Vous ne vous étonnerez pas de cette sévérité, mes Frères, lorsque vous aurez appris ; Premièrement, que les Spectacles sont les pompes mêmes du monde, et les œuvres du Démon, auxquels vous avez solennellement renoncé dans votre Baptême : Secondement, qu’ils sont les plus terribles écueils pour l’innocence, et pour la vertu. […] Si les Spectacles ne sont pas réellement les maximes du monde, et les pompes de Satan auxquelles nous avons renoncé, il n’y a ici-bas, ni œuvre de mensonge, ni vanité, et notre renonciation n’a pour objet que des fantômes et des chimères. […] Comment ferez-vous, dites-le-moi, pour allier maintenant les Spectacles avec votre Baptême, et pour vous persuader qu’ils n’ont rien de commun avec ces maximes du monde auxquelles vous avez renoncé ? Il n’y a pas ici moyen d’échapper ; car l’Evangile est votre règle, dès que vous avez été baptisés, règle que vous devez suivre, à moins que vous ne vouliez y renoncer, et conséquemment vous ouvrir les abîmes éternels que la justice du Seigneur a creusés. […] Ces vérités ne vous paraîtront point assez fortes pour vous affecter ; cependant, outre que les Spectacles sont ces maximes du monde, et ces pompes de Satan auxquelles vous avez solennellement renoncé dans votre Baptême, comme vous venez de le voir, ils sont encore les plus terribles écueils pour l’innocence et pour la Religion, et c’est ce que je vais vous montrer.

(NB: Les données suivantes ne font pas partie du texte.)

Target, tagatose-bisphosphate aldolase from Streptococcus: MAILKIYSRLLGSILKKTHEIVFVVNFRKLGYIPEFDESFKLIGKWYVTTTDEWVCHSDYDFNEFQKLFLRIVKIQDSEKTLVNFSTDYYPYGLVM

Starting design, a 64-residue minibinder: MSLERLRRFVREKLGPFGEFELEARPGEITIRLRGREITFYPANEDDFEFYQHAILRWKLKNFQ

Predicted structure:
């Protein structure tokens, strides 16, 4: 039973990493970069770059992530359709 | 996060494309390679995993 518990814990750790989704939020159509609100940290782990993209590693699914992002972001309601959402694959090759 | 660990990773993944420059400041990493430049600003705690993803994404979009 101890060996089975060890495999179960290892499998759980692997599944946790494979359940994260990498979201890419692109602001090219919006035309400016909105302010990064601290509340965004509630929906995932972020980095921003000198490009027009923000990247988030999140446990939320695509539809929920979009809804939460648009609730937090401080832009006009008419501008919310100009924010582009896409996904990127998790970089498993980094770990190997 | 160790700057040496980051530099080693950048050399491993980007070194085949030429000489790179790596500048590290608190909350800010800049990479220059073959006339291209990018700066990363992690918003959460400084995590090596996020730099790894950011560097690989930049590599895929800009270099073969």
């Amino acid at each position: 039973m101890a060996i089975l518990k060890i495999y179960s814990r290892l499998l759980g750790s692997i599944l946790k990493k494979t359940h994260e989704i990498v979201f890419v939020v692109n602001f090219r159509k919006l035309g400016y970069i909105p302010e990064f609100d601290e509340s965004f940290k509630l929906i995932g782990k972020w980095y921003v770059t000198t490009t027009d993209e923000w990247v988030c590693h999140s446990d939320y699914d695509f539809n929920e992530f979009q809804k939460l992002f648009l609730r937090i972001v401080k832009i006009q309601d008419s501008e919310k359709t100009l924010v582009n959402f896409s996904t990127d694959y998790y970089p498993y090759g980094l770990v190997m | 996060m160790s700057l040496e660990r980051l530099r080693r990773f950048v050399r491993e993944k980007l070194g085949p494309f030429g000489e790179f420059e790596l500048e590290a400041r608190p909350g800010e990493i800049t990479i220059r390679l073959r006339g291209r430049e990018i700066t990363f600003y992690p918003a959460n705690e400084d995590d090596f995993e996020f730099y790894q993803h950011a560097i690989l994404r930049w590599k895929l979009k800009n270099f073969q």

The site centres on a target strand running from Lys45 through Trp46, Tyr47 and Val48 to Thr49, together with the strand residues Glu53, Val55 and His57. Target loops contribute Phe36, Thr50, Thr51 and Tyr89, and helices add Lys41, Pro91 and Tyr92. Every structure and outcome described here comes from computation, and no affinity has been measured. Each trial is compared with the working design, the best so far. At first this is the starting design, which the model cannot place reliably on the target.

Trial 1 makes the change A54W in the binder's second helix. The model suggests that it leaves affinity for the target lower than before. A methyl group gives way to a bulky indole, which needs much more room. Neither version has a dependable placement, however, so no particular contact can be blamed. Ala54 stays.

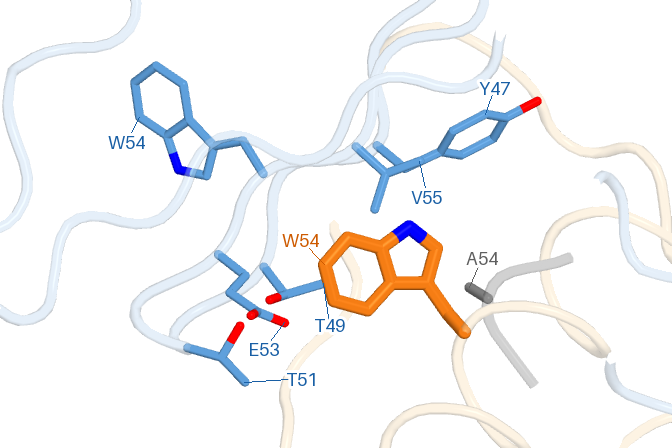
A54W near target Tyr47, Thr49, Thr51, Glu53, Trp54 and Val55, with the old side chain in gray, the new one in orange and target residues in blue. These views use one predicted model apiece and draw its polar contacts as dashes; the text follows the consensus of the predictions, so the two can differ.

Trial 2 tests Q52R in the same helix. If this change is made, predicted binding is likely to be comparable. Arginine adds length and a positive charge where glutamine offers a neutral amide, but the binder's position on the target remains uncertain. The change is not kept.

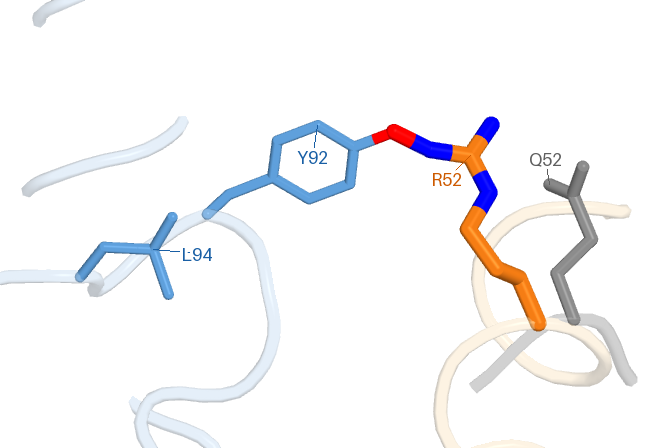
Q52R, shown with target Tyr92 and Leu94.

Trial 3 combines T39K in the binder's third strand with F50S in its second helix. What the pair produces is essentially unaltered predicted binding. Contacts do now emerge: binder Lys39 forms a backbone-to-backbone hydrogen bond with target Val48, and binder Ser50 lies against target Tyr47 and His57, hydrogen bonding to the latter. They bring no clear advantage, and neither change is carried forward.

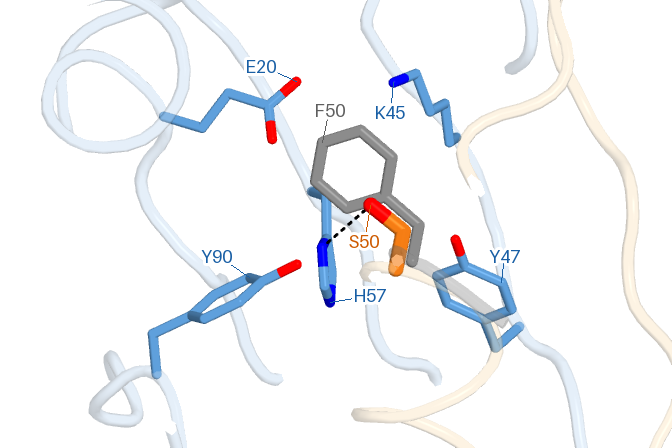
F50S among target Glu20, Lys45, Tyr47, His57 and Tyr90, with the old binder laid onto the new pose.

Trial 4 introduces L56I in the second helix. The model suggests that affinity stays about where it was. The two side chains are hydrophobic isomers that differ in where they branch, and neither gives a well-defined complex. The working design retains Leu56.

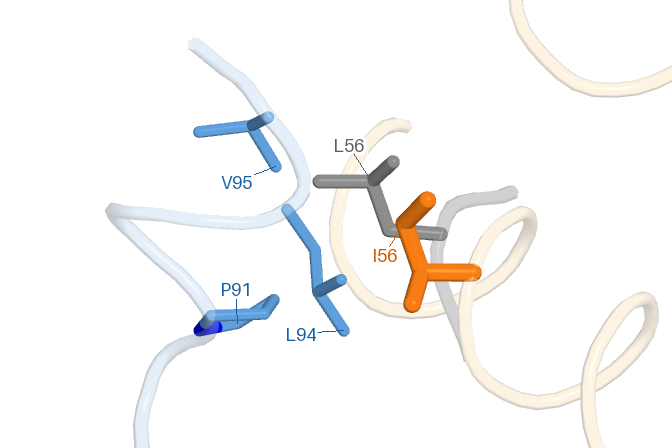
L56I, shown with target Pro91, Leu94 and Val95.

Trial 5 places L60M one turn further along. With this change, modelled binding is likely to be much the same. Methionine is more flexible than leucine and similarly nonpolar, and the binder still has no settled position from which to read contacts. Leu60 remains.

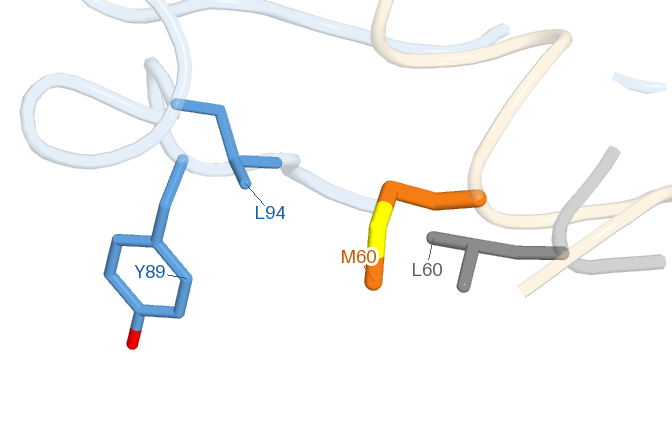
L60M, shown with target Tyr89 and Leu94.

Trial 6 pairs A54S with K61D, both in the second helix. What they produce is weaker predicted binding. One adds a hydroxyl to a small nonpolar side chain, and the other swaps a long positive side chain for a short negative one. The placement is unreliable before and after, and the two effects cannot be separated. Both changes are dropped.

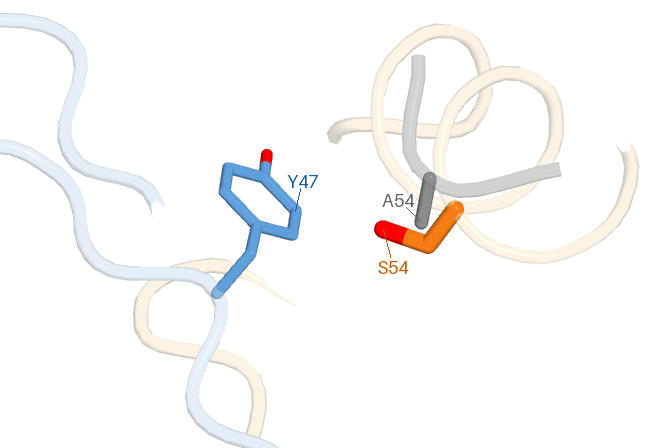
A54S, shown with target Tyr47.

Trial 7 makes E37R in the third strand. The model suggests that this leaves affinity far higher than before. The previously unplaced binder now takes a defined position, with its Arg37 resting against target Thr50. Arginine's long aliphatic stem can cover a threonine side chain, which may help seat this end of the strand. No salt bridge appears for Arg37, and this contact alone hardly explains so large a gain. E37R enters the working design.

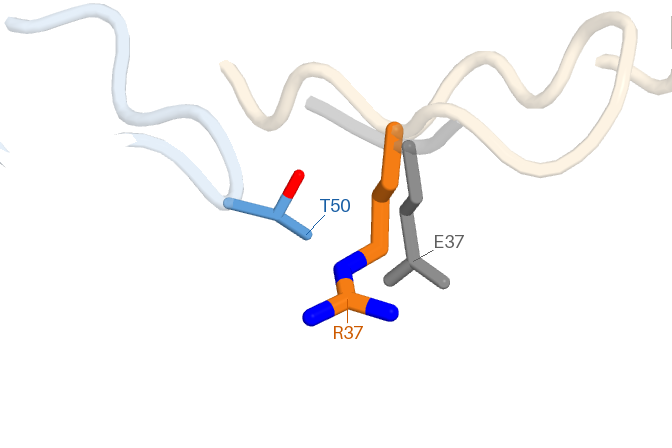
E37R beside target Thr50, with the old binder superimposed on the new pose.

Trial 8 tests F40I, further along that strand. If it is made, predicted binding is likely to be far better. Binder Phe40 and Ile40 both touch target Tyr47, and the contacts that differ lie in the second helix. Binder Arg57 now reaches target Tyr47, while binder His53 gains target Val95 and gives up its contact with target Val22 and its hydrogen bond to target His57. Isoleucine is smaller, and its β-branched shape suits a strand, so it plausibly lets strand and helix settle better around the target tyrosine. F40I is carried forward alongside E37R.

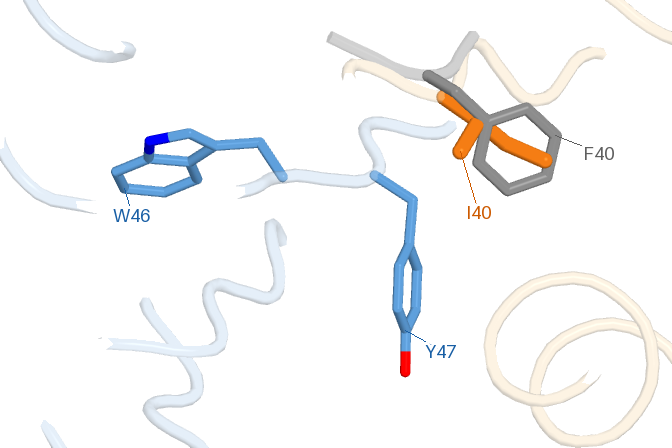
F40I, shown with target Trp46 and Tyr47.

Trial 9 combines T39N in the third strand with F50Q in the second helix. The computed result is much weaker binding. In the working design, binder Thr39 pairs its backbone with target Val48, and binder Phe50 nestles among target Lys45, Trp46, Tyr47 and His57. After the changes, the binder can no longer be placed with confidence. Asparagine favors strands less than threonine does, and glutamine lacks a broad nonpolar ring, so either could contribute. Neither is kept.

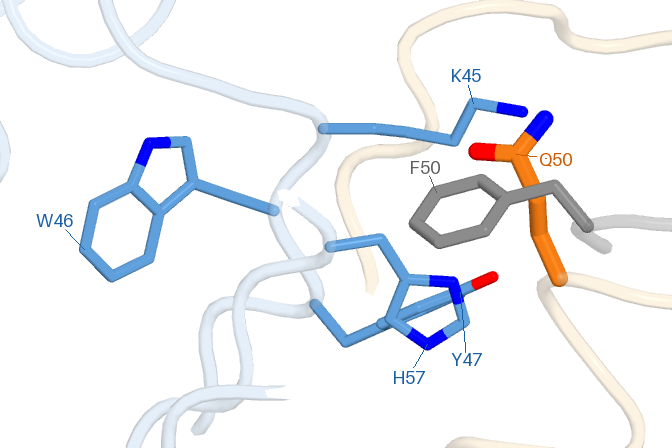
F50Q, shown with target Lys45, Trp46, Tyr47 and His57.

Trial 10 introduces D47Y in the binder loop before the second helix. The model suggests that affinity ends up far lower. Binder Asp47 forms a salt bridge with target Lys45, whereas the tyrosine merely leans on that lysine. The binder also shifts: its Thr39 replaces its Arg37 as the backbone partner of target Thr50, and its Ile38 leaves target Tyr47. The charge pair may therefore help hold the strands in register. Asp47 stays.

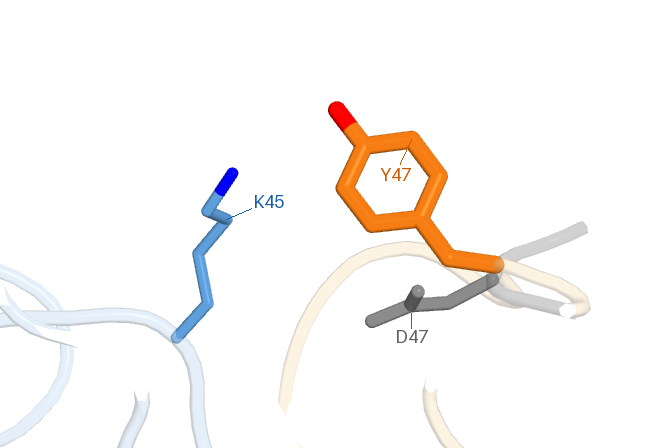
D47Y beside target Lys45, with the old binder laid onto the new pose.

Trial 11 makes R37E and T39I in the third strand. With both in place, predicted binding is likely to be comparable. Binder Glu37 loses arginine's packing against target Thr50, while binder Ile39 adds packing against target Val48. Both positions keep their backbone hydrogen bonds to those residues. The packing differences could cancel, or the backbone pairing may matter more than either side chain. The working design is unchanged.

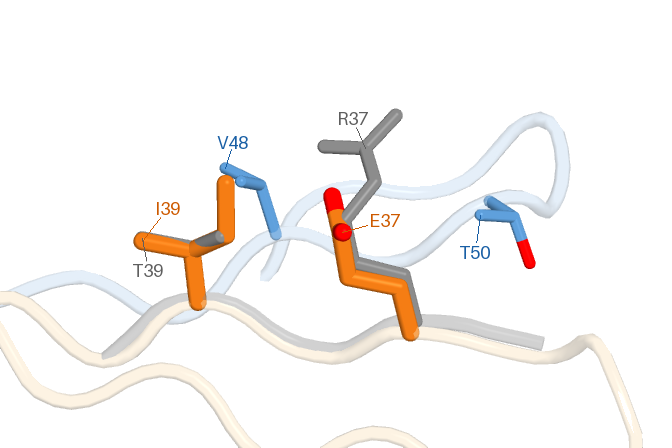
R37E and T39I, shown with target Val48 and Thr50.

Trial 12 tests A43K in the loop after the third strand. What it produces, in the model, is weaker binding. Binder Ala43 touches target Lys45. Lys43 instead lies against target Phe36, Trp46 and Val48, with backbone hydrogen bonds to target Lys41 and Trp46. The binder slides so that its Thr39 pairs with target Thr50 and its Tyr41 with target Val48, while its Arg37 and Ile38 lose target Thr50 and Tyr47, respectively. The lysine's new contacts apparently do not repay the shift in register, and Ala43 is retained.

« Le théâtre est contraire à ces vœux solennels Qu’un chrétien, en naissant, fait au pied des autelsaz. » « Depuis qu’un Dieu fait homme est venu nous apprendre à mortifier nos sens, à combattre nos passions ; depuis que l’Eglise nous a fait promettre de mourir au monde et à ses pompes, à la chair et à ses désirs, à Satan et à ses œuvres ; depuis que l’Evangile, toujours ouvert et toujours expliqué, ne prêche partout que le renoncement aux joies et aux vanités du siècle, il semble que des chrétiens ne devraient pas attendre, pour se déclarer contre les spectacles, qu’on les y contraignît, mais y renoncer d’eux-mêmes et les condamner hautement. […] Un chrétien qui ne doit connaître que la mortification et la pénitence, qui, dans son baptême, a renoncé à la chair ; qui s’est engagé par là à ne pas vivre selon les sens, à ne pas flatter les désirs corrompus de son cœur, peut-il fréquenter des endroits où tout ne lui inspire que l’indolence, la mollesse et le plaisir ? […] » Donc un chrétien viole les vœux de son baptême, lorsqu’il fréquente les spectacles ; de quelque innocence dont il puisse se flatter, en reportant dans ces lieux son cœur exempt d’impression, il en sort souillé, puisque, par sa présence, il a participé aux œuvres de Satan auxquelles il avait renoncé dans son baptême, et violé les promesses les plus sacrées, qu’il avait faites à Jésus-Christ et à son Eglise.